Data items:
#####

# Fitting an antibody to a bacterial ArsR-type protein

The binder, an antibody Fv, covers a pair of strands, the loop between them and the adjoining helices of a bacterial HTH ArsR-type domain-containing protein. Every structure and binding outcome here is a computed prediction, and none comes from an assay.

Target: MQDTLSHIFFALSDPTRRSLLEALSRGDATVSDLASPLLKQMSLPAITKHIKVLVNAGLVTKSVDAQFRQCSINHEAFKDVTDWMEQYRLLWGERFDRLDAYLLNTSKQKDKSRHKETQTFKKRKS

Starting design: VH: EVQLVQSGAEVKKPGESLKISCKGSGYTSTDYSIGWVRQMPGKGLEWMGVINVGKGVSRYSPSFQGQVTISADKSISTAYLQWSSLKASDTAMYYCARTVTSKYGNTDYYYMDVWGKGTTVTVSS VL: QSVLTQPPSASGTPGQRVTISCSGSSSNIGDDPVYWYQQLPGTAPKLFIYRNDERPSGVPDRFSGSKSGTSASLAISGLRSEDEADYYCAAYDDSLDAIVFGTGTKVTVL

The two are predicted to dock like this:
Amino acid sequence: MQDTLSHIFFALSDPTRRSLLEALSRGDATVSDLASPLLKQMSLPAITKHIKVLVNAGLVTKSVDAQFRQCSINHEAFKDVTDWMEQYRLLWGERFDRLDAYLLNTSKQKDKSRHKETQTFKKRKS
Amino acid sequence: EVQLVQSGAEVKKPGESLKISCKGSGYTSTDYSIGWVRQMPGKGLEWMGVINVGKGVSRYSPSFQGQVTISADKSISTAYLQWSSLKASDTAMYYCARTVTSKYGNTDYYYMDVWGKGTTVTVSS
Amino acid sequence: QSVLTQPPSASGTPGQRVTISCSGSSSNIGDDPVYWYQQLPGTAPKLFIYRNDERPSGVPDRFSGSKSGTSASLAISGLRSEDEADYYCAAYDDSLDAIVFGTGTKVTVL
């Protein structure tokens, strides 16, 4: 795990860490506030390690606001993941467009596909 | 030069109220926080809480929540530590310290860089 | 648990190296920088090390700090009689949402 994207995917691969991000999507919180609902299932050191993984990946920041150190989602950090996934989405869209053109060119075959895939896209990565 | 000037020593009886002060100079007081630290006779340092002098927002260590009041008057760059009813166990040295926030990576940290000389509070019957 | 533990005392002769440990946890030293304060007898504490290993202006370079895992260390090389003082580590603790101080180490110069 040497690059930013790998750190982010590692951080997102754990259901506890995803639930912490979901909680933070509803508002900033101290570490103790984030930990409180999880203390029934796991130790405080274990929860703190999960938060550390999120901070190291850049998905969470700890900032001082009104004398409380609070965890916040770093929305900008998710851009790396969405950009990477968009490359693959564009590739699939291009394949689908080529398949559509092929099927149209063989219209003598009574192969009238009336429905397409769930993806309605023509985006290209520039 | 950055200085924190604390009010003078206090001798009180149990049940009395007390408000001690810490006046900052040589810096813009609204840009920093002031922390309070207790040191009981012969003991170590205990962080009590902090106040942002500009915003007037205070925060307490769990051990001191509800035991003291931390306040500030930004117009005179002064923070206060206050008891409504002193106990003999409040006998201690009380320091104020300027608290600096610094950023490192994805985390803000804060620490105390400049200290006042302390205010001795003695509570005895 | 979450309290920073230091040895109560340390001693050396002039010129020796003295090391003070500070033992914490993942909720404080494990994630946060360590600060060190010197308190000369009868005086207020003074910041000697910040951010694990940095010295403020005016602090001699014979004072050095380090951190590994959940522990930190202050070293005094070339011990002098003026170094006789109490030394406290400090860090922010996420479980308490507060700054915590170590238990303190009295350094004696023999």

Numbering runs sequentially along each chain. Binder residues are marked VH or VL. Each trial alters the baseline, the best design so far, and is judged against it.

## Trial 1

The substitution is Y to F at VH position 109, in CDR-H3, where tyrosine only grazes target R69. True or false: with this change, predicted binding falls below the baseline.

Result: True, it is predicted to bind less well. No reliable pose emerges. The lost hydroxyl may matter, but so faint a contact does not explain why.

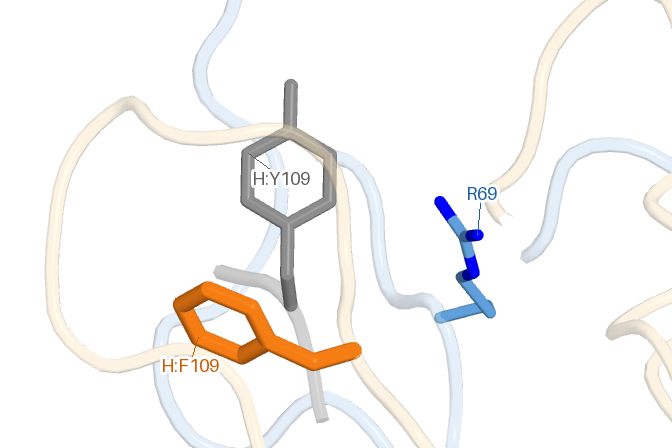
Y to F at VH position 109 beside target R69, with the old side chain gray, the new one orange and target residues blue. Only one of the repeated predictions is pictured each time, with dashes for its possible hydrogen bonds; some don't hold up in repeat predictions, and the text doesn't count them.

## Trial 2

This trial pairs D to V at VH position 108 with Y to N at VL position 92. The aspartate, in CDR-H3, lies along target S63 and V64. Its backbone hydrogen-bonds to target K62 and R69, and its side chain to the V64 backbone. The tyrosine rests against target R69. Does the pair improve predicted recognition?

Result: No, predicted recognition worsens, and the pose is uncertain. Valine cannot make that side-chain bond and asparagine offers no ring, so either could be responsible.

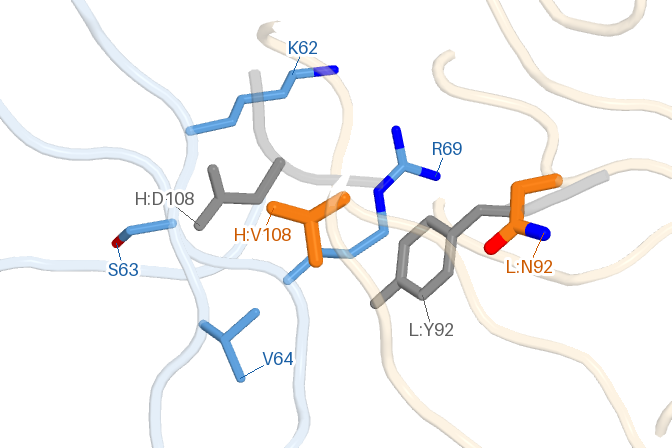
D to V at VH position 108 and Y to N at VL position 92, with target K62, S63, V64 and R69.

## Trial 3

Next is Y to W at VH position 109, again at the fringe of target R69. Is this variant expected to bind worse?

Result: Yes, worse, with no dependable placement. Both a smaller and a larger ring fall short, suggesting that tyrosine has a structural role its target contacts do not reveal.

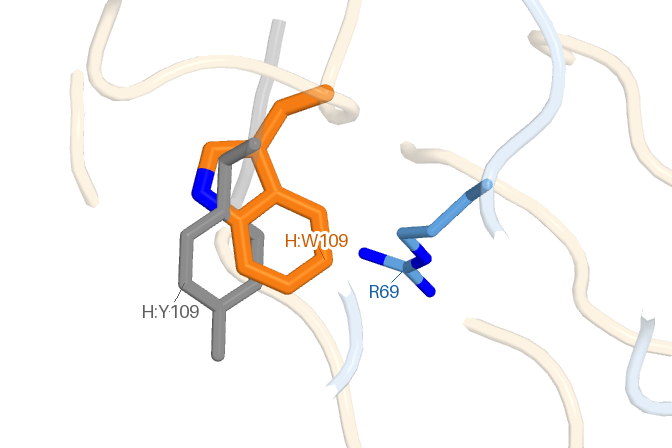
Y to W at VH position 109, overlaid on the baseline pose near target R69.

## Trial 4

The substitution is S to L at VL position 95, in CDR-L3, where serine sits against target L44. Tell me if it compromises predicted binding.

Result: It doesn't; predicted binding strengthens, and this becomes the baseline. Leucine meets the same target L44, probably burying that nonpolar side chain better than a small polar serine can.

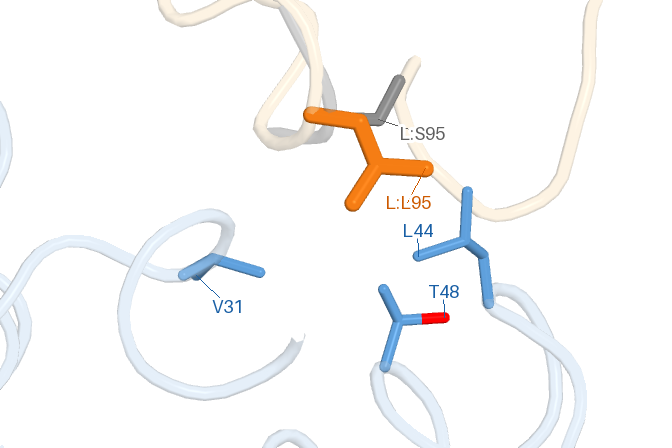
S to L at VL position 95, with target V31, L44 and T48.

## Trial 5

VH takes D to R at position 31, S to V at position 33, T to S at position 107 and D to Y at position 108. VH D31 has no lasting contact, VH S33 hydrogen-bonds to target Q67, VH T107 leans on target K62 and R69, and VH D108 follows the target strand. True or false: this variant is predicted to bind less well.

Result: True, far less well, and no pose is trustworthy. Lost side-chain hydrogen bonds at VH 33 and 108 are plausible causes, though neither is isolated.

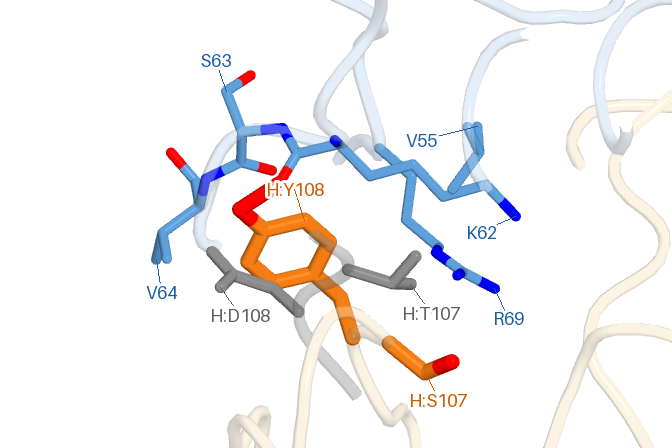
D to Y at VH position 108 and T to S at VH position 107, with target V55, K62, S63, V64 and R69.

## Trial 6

#####

Find and copy every line in the entries above where the string "well" occurs.

Result: True, it is predicted to bind less well. No reliable pose emerges. The lost hydroxyl may matter, but so faint a contact does not explain why.
VH takes D to R at position 31, S to V at position 33, T to S at position 107 and D to Y at position 108. VH D31 has no lasting contact, VH S33 hydrogen-bonds to target Q67, VH T107 leans on target K62 and R69, and VH D108 follows the target strand. True or false: this variant is predicted to bind less well.
Result: True, far less well, and no pose is trustworthy. Lost side-chain hydrogen bonds at VH 33 and 108 are plausible causes, though neither is isolated.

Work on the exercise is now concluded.